Güncelleme Tarihi:
PROF. Dr. Ahmet Saim Kılavuz, 42 yıldır Bursa akademik hayatının içinde. Göreve geldiği andan itibaren verdiği mesajlar, sosyal medyada öğrenciler ile diyaloğu, uzlaşması ve her fikre açık tavırları ile farklı bir rektör olacağının sinyallerini verdi. Her fırsatta derdinin Bursa Uludağ Üniversitesi’ni daha ileri taşımak, kentle bütünleşmesini sağlamak olduğunu ifade etti. Bursa Uludağ Üniversitesi Rektörü Prof. Dr. Ahmet Saim Kılavuz ile gerçekleştirdiğimiz sohbetten yansıyanları sizler için kaleme aldık…
Bursa Uludağ Üniversitesi Rektörü Prof. Dr. Ahmet Saim Kılavuz
Göreve geldiğinizde ilk neleri düzeltmek istediniz?
- Göreve başlamadan yaklaşık 2 yıl kadar önce hem üniversite camiasından hem dışarıdan, önümüzdeki dönem rektörlüğe hazırlanmam gerektiği konusunda talepler ve telkinatlar aldım. ‘Üniversitenin içinde bulunduğu atmosferden memnun değiliz’, ‘Üniversite hak ettiği yerde değil’, ‘Hem üniversite sıralamalarında hem de halkla ilişkilerde özellikle toplumla ilişkilerde arzuladığımız noktada değil’, ‘Bu noktada sizin rehberliğinize, yol göstericiliğinize ihtiyacımız var’ gibi ifadelerle çok talep geldi.

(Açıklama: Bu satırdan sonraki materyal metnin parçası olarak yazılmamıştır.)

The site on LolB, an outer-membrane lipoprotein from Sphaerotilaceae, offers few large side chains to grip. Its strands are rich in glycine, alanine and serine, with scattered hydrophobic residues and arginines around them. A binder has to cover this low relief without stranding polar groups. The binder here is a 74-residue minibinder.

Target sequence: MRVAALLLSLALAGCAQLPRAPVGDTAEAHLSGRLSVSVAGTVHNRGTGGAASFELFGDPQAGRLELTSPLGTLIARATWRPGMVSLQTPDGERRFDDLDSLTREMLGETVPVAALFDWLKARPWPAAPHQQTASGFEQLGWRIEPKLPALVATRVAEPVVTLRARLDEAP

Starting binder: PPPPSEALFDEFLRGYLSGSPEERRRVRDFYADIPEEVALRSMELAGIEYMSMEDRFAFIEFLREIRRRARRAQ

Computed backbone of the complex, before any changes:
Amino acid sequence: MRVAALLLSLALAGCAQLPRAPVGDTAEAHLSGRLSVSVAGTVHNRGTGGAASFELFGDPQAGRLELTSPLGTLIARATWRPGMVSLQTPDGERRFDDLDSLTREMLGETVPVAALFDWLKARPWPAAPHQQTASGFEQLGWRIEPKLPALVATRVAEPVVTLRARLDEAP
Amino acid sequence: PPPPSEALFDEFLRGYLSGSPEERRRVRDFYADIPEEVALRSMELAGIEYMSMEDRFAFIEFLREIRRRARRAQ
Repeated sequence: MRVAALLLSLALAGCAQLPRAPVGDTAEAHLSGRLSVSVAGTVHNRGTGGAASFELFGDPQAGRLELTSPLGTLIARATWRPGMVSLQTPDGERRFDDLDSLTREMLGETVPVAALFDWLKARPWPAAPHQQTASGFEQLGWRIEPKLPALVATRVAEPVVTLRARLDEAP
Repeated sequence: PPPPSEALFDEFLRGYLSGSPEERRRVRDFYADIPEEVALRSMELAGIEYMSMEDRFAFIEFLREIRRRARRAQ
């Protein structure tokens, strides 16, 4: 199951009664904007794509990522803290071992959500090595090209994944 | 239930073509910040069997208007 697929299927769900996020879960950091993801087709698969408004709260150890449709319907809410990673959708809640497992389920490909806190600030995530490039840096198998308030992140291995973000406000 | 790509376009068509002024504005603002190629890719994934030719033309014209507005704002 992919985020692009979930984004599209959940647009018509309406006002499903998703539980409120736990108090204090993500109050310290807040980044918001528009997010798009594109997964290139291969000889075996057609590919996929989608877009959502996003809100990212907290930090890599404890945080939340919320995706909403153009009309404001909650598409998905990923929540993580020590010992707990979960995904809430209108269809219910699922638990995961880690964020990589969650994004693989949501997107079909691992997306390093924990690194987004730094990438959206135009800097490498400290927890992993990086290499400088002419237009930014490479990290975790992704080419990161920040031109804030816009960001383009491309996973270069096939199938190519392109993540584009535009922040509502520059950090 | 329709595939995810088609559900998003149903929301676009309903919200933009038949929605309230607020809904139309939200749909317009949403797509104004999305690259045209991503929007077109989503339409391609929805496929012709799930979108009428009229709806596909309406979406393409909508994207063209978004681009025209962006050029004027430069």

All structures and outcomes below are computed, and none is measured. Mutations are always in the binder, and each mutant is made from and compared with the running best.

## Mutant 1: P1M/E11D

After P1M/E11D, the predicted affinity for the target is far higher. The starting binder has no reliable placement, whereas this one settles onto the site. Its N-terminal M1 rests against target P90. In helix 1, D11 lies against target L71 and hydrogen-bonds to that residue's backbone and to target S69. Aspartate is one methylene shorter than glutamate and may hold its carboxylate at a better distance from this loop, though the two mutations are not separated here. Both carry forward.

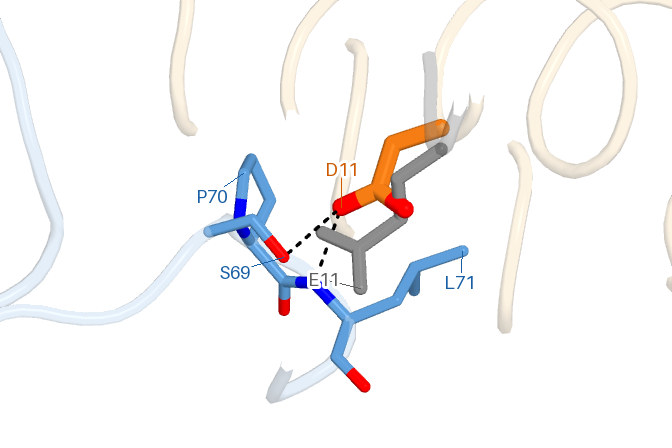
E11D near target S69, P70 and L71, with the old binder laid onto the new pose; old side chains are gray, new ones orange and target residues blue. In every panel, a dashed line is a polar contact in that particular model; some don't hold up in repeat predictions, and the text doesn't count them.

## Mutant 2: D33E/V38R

Kamil Hoca’nın ikinci dönem rektörlüğe atanacağını düşünüyordum ve destek de verdim. Üniversitede beraber çalışabileceğimiz 12-13 arkadaşla haftada bir kez bir araya geldik ve ‘üniversite niye bu noktada, niçin böyle oldu?’ gibi konularda görüş alışverişinde bulunduk. Bu cevaplar bizim için ileriye dönük ne yapmamız gerektiği noktasında da ipuçları oluşturdu. Üniversitenin içinde bulunduğu durum ve gelecek perspektifi, aksiyon planını anlatan bir rapor, bildirge çıktı ortaya. Ve bu raporu YÖK dahil olmak üzere siyasi çevrelere, sivil toplum örgütlerine verdik, bir kısmına anlattık, bir kısmını ziyaret ettik. YÖK’teki mülakatta, hazırlığımızı sunduk. Dolayısıyla ‘ilk defa bir rektör adayı böyle bir hazırlıkla geliyor’ dediler.
SİYASİ GÖRÜŞÜM ÜNİVERSİTENİN MENFAATLERİNİN ÖNÜNE GEÇMEZ
Her düşünceden akademisyeni kucaklayabildiniz mi?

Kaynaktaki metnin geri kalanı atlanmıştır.